## WHAT TO WORK ON
Every line from the beginning of the data through the line containing "Predicted complex (target, then" should be reproduced exactly, and no further lines should be output.

═══

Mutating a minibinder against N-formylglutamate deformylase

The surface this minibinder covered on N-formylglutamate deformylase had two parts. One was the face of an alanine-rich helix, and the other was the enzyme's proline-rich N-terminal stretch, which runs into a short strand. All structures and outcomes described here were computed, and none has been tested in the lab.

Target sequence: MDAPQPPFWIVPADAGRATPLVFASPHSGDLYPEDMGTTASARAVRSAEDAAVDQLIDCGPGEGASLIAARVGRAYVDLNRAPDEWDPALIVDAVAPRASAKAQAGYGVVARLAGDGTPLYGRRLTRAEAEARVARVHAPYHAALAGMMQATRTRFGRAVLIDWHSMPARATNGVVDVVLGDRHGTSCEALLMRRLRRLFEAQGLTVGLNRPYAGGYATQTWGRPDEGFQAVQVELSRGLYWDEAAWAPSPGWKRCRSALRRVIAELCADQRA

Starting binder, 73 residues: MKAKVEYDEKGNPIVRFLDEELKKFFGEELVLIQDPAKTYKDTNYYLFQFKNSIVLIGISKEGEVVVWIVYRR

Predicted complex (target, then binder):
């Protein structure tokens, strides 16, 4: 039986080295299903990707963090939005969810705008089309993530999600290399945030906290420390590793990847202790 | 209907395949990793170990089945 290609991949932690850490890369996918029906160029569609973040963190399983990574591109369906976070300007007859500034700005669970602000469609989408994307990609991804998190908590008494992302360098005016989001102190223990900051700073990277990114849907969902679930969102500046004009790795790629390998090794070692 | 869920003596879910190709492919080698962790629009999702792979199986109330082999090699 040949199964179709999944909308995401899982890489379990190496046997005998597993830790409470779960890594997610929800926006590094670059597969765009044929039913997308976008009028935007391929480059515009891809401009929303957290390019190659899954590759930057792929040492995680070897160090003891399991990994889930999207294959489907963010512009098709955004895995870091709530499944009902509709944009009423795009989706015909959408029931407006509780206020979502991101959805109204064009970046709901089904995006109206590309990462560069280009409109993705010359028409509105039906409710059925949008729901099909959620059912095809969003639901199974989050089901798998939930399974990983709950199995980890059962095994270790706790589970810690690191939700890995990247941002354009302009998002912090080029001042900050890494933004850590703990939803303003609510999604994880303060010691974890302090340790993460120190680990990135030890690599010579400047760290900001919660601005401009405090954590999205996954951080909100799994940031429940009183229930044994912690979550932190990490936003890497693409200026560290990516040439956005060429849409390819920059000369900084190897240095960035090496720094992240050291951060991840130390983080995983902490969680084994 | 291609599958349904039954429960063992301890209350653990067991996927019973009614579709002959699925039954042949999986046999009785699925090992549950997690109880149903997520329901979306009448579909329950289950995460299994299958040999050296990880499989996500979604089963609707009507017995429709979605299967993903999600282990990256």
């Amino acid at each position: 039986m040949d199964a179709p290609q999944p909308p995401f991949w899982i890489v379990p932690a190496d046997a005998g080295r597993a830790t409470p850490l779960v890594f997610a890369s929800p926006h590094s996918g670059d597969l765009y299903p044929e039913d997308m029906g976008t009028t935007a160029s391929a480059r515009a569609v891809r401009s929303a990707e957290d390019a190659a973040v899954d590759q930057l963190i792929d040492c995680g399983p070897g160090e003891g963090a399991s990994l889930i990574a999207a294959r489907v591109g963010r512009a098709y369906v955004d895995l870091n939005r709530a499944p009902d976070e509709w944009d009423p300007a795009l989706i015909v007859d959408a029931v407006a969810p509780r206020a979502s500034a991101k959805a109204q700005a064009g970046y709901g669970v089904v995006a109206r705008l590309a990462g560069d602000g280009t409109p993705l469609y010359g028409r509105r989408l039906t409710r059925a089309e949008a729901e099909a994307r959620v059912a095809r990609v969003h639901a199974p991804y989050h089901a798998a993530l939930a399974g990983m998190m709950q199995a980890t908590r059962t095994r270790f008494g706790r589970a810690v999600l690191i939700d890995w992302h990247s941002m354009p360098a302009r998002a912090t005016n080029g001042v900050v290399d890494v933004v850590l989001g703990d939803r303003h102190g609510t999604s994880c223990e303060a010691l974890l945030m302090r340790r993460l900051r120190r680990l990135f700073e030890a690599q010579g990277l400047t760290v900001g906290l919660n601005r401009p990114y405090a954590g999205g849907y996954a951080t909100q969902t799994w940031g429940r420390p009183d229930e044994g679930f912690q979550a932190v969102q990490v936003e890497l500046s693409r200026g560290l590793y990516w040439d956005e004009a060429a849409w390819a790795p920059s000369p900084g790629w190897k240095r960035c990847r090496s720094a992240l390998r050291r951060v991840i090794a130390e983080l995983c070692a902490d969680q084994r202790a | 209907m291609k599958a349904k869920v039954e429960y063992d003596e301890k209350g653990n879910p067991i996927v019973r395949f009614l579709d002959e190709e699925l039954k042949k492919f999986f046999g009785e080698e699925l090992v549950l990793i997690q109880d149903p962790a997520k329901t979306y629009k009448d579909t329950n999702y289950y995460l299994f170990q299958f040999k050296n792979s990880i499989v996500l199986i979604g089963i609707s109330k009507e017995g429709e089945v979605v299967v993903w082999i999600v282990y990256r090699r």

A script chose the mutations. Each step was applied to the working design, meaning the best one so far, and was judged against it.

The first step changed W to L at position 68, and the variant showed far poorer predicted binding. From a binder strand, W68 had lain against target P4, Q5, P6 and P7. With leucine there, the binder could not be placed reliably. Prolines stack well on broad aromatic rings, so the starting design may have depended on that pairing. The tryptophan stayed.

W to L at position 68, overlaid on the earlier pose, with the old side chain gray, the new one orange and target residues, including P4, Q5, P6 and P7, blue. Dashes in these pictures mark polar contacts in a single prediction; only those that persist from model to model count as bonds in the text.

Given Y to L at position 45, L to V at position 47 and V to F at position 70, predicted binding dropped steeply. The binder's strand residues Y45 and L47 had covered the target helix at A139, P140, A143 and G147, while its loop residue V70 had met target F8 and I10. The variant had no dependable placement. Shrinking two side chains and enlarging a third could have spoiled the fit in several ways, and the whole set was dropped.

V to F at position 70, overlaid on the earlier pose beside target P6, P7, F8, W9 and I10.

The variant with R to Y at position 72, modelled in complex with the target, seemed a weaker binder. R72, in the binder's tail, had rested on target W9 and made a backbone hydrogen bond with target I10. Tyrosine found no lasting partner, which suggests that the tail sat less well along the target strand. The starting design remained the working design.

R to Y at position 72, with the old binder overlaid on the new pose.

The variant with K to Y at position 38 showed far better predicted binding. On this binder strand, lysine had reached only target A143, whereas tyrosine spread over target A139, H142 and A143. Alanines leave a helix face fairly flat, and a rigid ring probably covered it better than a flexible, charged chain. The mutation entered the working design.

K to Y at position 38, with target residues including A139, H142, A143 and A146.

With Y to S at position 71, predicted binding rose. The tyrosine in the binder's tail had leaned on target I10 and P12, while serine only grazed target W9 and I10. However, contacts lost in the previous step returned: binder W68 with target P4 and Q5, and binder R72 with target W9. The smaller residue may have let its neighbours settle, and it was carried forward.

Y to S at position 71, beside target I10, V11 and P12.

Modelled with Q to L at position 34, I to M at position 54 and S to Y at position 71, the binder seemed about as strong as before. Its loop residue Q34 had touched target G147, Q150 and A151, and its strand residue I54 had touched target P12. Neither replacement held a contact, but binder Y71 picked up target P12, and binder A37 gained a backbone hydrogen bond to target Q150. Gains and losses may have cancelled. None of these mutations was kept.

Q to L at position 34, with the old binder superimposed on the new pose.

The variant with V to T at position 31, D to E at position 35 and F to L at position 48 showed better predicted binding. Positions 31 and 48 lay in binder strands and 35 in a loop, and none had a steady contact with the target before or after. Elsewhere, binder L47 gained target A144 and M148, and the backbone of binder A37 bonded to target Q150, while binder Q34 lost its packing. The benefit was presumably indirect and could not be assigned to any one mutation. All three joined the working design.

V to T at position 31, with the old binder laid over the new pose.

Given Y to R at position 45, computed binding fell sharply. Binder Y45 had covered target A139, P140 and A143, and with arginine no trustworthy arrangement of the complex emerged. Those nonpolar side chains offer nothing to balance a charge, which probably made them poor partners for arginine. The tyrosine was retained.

═══

## TASK SOLUTION
Mutating a minibinder against N-formylglutamate deformylase

The surface this minibinder covered on N-formylglutamate deformylase had two parts. One was the face of an alanine-rich helix, and the other was the enzyme's proline-rich N-terminal stretch, which runs into a short strand. All structures and outcomes described here were computed, and none has been tested in the lab.

Target sequence: MDAPQPPFWIVPADAGRATPLVFASPHSGDLYPEDMGTTASARAVRSAEDAAVDQLIDCGPGEGASLIAARVGRAYVDLNRAPDEWDPALIVDAVAPRASAKAQAGYGVVARLAGDGTPLYGRRLTRAEAEARVARVHAPYHAALAGMMQATRTRFGRAVLIDWHSMPARATNGVVDVVLGDRHGTSCEALLMRRLRRLFEAQGLTVGLNRPYAGGYATQTWGRPDEGFQAVQVELSRGLYWDEAAWAPSPGWKRCRSALRRVIAELCADQRA

Starting binder, 73 residues: MKAKVEYDEKGNPIVRFLDEELKKFFGEELVLIQDPAKTYKDTNYYLFQFKNSIVLIGISKEGEVVVWIVYRR

Predicted complex (target, then binder):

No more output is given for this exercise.